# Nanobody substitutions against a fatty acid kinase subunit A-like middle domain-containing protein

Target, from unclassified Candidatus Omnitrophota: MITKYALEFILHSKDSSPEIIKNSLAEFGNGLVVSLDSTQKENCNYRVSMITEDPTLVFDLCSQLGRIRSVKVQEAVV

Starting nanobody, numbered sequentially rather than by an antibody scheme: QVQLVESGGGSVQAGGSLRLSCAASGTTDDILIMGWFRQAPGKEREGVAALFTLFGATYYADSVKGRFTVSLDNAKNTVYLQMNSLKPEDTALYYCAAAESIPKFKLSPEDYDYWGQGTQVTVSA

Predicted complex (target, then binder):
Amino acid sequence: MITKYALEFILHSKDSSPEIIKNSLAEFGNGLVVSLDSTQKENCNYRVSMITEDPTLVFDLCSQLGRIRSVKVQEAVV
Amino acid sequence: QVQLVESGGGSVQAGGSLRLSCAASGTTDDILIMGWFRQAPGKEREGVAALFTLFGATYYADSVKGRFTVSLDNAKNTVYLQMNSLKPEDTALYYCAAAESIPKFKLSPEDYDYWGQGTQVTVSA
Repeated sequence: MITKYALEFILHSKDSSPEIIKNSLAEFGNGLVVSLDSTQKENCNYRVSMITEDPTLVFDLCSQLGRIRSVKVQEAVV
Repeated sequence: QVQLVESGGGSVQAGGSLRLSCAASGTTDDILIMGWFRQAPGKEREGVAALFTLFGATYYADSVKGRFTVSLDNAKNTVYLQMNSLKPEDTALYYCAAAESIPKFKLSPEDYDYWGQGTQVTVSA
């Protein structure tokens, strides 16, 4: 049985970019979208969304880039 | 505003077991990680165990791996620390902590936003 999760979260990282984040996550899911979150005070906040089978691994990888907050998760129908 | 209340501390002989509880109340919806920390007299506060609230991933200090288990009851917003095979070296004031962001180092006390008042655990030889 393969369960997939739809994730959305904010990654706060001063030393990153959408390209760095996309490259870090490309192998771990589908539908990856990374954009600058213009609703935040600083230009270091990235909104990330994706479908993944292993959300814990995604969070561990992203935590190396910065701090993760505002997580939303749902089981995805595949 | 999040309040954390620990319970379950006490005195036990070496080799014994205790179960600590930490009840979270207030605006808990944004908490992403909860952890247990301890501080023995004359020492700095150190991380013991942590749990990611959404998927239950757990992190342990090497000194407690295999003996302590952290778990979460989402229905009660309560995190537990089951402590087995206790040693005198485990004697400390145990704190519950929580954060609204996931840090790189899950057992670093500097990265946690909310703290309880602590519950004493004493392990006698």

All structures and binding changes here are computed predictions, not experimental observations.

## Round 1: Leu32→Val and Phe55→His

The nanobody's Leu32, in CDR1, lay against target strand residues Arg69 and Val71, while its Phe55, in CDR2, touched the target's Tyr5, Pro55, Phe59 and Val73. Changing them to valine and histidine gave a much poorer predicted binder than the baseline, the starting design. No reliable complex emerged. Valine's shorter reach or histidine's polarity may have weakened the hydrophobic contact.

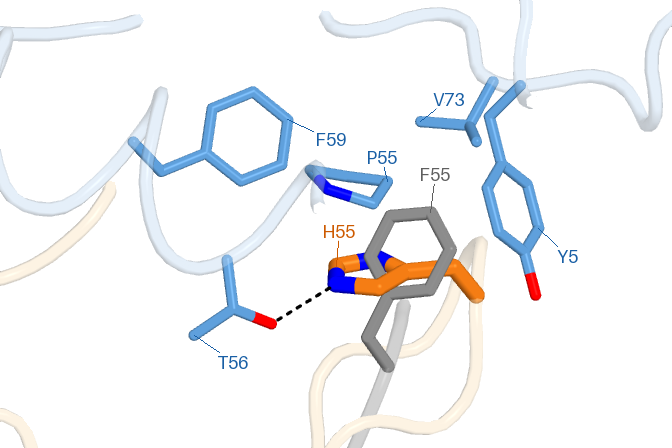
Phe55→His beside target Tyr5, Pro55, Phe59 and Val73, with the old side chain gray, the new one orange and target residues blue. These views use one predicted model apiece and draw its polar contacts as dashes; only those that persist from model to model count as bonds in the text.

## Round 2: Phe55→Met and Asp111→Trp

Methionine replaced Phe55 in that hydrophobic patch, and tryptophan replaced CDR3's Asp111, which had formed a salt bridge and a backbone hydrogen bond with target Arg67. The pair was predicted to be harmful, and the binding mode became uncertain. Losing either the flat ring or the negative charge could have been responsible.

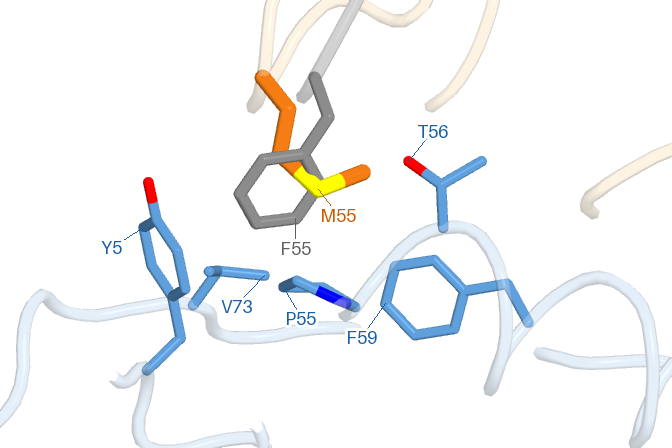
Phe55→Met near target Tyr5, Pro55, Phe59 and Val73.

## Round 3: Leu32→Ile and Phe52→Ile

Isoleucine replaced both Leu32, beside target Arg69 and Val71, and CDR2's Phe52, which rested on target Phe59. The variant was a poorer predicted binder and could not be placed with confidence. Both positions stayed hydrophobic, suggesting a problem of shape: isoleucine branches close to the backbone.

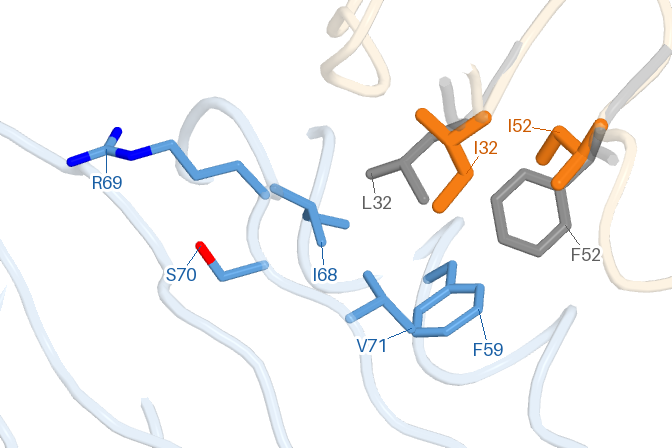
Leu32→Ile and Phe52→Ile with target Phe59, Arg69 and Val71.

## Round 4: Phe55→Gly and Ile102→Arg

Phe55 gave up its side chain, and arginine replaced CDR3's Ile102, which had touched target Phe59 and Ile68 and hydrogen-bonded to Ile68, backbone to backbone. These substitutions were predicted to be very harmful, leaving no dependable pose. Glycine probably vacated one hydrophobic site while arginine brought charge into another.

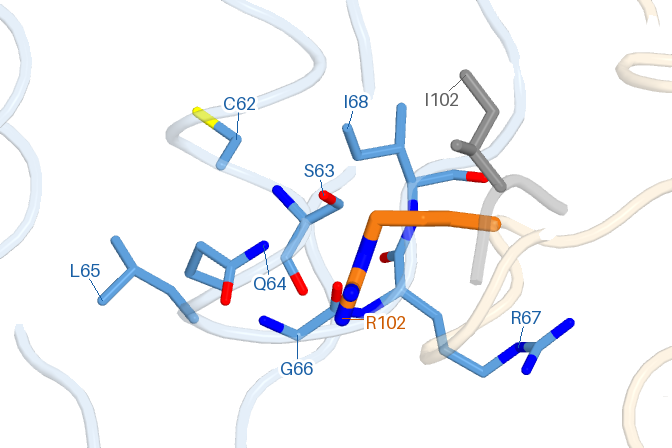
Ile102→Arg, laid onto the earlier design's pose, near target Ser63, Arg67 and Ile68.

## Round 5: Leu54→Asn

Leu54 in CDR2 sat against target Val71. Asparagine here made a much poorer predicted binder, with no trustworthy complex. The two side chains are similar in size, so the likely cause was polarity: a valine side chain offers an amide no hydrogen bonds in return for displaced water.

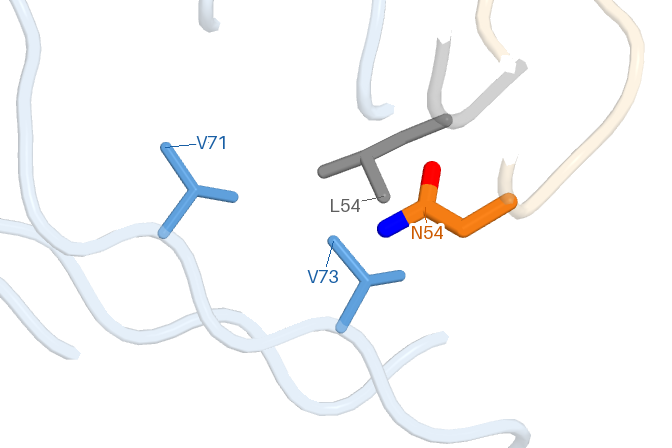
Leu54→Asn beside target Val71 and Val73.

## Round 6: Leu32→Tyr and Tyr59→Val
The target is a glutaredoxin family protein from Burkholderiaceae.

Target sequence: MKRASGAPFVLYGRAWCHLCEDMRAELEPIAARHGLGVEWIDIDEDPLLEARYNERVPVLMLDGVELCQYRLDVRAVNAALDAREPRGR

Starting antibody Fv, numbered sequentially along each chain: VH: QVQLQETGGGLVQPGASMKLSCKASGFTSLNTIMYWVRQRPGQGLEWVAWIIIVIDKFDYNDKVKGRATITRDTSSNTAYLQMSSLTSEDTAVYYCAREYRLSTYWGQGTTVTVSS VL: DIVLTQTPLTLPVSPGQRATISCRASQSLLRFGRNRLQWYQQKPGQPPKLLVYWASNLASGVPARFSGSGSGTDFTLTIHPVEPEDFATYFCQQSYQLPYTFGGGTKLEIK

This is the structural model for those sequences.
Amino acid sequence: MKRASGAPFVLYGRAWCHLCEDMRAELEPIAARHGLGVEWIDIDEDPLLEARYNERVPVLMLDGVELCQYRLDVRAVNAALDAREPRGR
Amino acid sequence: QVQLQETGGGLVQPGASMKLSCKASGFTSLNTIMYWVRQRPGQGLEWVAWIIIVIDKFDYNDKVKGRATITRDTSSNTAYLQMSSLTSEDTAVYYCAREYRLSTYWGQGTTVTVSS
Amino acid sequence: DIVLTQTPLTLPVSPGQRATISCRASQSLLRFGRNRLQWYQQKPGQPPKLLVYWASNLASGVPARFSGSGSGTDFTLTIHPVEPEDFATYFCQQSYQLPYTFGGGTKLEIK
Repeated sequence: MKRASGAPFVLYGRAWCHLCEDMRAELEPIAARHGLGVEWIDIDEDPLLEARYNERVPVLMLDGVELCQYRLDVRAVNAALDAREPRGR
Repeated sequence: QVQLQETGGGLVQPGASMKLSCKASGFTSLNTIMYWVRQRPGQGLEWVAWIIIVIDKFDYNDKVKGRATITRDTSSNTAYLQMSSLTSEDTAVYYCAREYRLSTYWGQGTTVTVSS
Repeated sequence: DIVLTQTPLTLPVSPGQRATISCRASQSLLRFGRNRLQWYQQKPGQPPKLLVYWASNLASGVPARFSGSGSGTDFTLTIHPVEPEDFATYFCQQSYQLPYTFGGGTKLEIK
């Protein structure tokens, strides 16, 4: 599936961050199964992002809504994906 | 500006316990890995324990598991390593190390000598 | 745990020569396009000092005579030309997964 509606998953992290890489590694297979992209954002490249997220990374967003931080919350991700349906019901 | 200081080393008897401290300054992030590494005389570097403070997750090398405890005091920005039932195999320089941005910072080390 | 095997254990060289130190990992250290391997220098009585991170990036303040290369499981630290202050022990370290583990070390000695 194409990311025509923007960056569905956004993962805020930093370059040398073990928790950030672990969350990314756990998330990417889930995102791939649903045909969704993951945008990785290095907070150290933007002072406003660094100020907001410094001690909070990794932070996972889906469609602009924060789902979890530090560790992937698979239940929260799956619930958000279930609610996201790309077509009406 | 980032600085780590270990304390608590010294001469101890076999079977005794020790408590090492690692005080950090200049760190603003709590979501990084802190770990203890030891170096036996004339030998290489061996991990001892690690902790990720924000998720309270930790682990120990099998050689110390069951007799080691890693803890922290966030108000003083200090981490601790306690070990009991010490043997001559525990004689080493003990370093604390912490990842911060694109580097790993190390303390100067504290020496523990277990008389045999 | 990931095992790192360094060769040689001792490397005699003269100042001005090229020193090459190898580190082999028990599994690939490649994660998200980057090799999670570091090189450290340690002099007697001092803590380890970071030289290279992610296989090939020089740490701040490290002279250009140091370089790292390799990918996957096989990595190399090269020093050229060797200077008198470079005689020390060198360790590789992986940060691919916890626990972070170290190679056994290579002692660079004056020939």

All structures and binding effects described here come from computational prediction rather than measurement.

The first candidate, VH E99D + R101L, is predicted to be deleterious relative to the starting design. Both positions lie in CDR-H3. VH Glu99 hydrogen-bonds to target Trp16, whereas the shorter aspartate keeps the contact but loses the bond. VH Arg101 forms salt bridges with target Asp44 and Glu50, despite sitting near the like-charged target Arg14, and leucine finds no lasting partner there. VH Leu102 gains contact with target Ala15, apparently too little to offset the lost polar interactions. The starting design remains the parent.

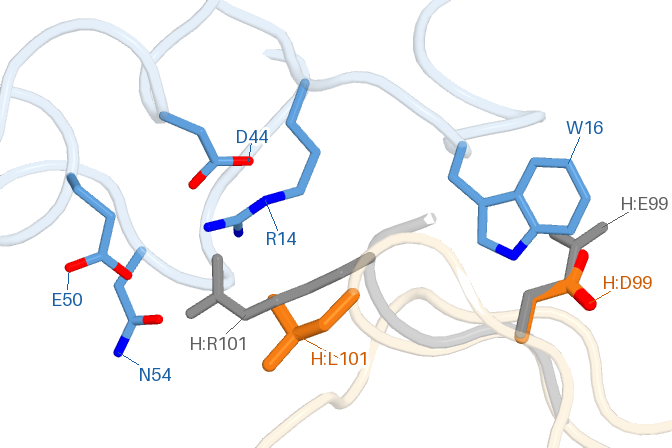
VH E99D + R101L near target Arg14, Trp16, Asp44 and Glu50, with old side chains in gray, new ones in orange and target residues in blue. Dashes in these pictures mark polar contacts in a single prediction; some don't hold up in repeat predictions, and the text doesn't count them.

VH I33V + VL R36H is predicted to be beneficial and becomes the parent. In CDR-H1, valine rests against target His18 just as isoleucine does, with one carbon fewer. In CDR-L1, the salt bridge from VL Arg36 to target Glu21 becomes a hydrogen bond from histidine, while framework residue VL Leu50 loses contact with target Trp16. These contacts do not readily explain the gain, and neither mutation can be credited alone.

▶ WHAT YOU WILL DO
Where the string "MITKYALEFILHSKDSSPEIIKNSLAEFGNGLVVSLDSTQKENCNYRVSMITEDPTLVFDLCSQLGRIRSVKVQEAVV" turns up in a line of the data above, copy that whole line.

▶ SOLVED EXERCISE
Target, from unclassified Candidatus Omnitrophota: MITKYALEFILHSKDSSPEIIKNSLAEFGNGLVVSLDSTQKENCNYRVSMITEDPTLVFDLCSQLGRIRSVKVQEAVV
Amino acid sequence: MITKYALEFILHSKDSSPEIIKNSLAEFGNGLVVSLDSTQKENCNYRVSMITEDPTLVFDLCSQLGRIRSVKVQEAVV
Repeated sequence: MITKYALEFILHSKDSSPEIIKNSLAEFGNGLVVSLDSTQKENCNYRVSMITEDPTLVFDLCSQLGRIRSVKVQEAVV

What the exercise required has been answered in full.